Repitiendo esos pasos, nuevos eruditos peregrinaron hacia el sur. Entraban por el litoral de Cataluña y se dirigían a Barcelona, o por Roncesvalles, seguían el camino de Santiago hacia el valle del Ebro, rodeando la frontera de al-Andalus que, después de 1085, llegaba ya a Toledo. Así vinieron: Plato Tiburtinus [¿Roma?, primera mitad del siglo XII], Alfredo de Sareshel [Inglaterra, finales del siglo XII], Rodolfo de Brujas [primera mitad del siglo XII], Roberto de Chester [Inglaterra, primera mitad del siglo XIII], Gerardus Cremonensis [Lombardía, 1114-1175 (?)], Michael Scotus [Escocia, primer tercio del siglo XIII], Hermannus Teutonicus o Germanicus [segunda mitad del siglo XIII], Rodolfo de Brujas, Juan de Cremona, Juan de Mesina, Buenaventura de Sena, Aegidus de Thebaldis y Pedro Reggio de Parma. Algunos se quedaron muchos años, como Gerardo de Cremona, otros en cambio sólo estuvieron de paso, recogiendo y cotejando manuscritos, como Michael Scotus que también estuvo en Italia, primero en Pisa y después en la corte siciliana de Federico II. O Adelardo de Bath, del que no se sabe con seguridad que atravesara los Pirineos, pero que recorrió Siria, Italia y Francia.

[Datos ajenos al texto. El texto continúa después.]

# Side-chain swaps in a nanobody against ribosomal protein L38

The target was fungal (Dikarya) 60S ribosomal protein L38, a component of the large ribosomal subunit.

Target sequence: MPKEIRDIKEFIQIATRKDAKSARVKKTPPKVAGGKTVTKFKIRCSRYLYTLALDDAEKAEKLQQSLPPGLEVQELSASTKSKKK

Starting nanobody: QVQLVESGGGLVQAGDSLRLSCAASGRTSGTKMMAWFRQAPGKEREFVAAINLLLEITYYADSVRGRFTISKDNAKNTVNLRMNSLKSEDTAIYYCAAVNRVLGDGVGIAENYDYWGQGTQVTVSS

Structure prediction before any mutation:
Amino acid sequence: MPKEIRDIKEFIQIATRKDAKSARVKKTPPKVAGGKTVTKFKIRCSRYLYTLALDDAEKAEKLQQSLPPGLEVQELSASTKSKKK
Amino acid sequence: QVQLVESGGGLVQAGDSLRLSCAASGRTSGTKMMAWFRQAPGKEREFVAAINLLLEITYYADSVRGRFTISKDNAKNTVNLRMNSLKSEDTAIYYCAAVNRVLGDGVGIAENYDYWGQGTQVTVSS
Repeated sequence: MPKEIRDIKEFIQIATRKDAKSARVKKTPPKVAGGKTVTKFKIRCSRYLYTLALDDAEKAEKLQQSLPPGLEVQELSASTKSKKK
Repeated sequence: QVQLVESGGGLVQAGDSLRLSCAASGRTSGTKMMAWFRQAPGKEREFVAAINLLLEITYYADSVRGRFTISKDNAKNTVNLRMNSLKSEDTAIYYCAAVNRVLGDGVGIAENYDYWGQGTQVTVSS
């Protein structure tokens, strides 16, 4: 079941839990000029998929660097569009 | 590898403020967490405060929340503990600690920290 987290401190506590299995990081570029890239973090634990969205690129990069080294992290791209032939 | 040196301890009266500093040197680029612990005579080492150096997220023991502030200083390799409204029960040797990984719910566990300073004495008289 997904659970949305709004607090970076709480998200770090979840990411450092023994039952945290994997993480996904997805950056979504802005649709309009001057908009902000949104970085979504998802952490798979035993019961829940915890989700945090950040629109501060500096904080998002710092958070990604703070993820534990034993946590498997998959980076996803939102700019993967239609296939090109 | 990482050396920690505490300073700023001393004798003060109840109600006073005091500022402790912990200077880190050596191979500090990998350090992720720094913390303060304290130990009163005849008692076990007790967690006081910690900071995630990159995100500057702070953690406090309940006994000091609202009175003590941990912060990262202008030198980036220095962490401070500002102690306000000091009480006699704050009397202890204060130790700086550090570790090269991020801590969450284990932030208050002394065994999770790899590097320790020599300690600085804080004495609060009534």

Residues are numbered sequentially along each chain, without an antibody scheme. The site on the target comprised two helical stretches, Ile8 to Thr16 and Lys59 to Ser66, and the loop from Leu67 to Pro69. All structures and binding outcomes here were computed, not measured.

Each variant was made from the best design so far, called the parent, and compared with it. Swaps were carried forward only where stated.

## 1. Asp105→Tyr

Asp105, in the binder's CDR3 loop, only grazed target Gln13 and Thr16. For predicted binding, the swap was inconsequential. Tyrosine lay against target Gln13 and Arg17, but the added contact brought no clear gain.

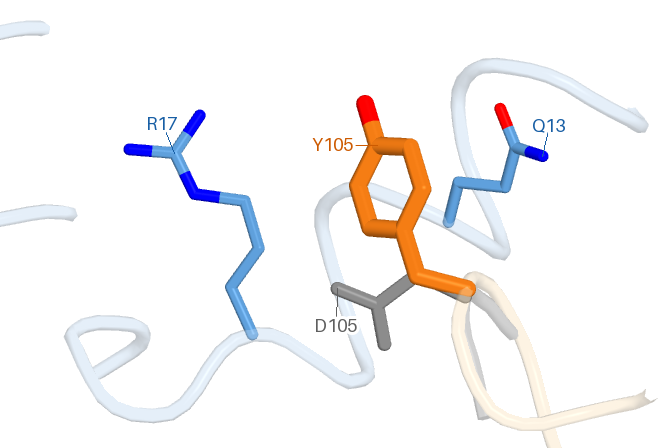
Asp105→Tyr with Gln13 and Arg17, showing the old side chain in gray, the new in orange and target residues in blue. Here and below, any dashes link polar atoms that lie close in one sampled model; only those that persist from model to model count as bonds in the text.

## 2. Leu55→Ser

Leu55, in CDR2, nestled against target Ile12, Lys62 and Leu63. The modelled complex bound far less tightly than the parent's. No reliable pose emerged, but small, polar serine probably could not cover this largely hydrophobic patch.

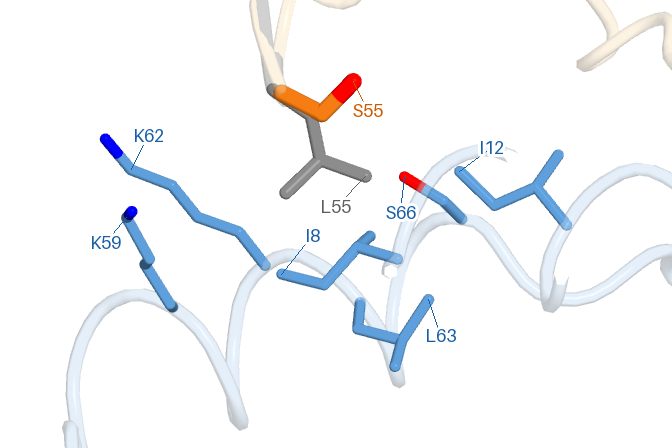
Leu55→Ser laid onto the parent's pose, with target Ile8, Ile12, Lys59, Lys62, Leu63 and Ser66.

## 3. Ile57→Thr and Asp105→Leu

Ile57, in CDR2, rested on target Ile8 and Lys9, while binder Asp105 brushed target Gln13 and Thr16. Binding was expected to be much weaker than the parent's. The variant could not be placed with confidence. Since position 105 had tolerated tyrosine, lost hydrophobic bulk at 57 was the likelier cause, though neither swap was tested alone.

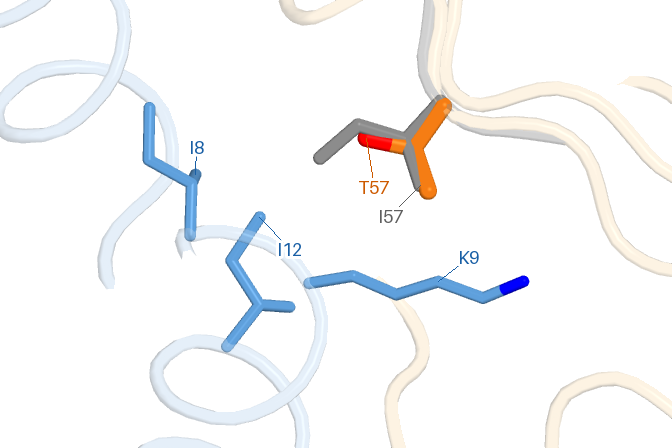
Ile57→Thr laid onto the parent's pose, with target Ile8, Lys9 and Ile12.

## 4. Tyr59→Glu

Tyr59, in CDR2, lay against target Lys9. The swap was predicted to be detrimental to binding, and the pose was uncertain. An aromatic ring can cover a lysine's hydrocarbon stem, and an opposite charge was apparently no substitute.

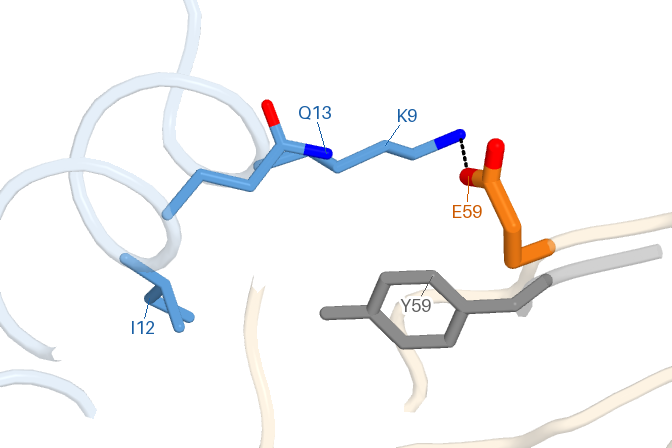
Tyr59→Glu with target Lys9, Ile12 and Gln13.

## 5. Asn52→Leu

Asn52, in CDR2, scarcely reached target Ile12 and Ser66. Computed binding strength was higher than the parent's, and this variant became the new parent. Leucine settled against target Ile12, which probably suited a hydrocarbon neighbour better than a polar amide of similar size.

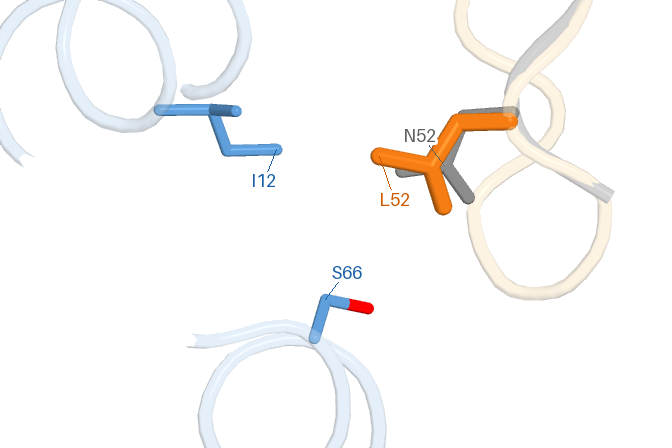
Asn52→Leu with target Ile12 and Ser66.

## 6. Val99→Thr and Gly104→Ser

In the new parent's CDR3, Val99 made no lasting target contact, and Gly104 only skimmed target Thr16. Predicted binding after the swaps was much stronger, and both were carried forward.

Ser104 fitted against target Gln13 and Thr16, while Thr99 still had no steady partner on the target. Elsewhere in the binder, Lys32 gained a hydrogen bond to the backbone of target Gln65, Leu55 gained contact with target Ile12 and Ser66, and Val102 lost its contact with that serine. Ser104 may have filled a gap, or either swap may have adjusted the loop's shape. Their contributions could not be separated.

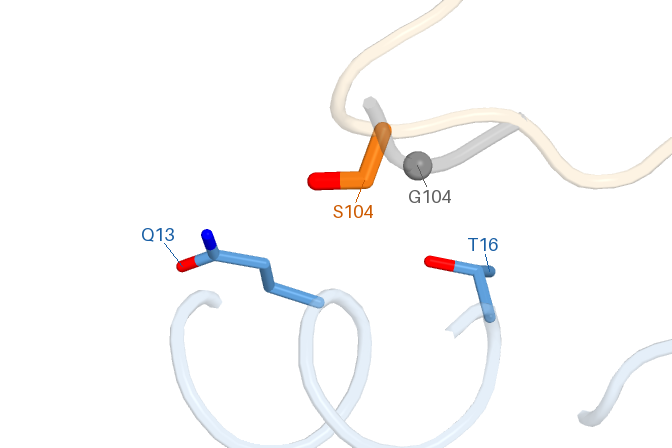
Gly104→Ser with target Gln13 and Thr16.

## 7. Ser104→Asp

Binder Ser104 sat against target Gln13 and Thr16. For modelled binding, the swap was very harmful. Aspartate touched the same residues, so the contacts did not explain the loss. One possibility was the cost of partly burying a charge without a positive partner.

Estos hombres, de biografías confusas o contradictorias, representan la cara transhumante de lo que después se llamó el Renacimiento del siglo XII. Pero ¿quiénes eran sus interlocutores? Pensemos en los corresponsales del papa Silvestre II, que vino a la Marca Hispánica como Gerberto de Aurillac: ese Lupito Barchinonensi, que Millás Vallicrosa identifica como Lobetus (Llobet), arcediano de la catedral de Barcelona; o el obispo Mirón, también llamado Bonfill, de Gerona. Pensemos también en los otros nombres que figuran en la historia de estas traducciones medievales: el obispo Miguel de Tarazona, el arzobispo Raimundo de Sauvetat de Toledo, el arzobispo Juan de Toledo, el rey de Castilla Alfonso el Sabio o los de Aragón: Jaime I el Conquistador, Jaime II el Justo y Pedro IV el Ceremonioso. No cabe duda de que estos dignatarios de la Iglesia o monarcas cristianos tuvieron el papel de mecenas o protectores de aquellos intercambios culturales, pero no fueron, como es obvio, los artífices ni los interlocutores de los sabios que venían allende los Pirineos. Tampoco parecen haber tenido esta función los monjes u otros miembros de la Iglesia, ya que los que se conocen son escasos y casi nada se sabe de ellos: Hugo Sanctallensis que trabajó en Tarazona, Domingo Gundisalvo que lo hizo en Toledo, y Garci Pérez, Juan de Aspa y Guillermo Arremón de Aspa que formaron parte del scriptorium de Alfonso X. Si los religiosos o legos de los reinos cristianos no sabían árabe, y en el caso de que lo supieran, no conocían lo suficiente las materias de los textos, requisito indispensable para traducir, ¿a quién se dirigían los curiosos extranjeros que tampoco sabían árabe? ¿Quiénes sabían la lengua, porque era su lengua, y habían ya traducido la ciencia y la filosofía árabes a su propia cultura? Si somos conscientes de que la traducción, como actividad intelectual, requiere un saber lingüístico y cultural y, además, experiencia en el arte de traducir, no cabe otra respuesta: los judíos hispánicos.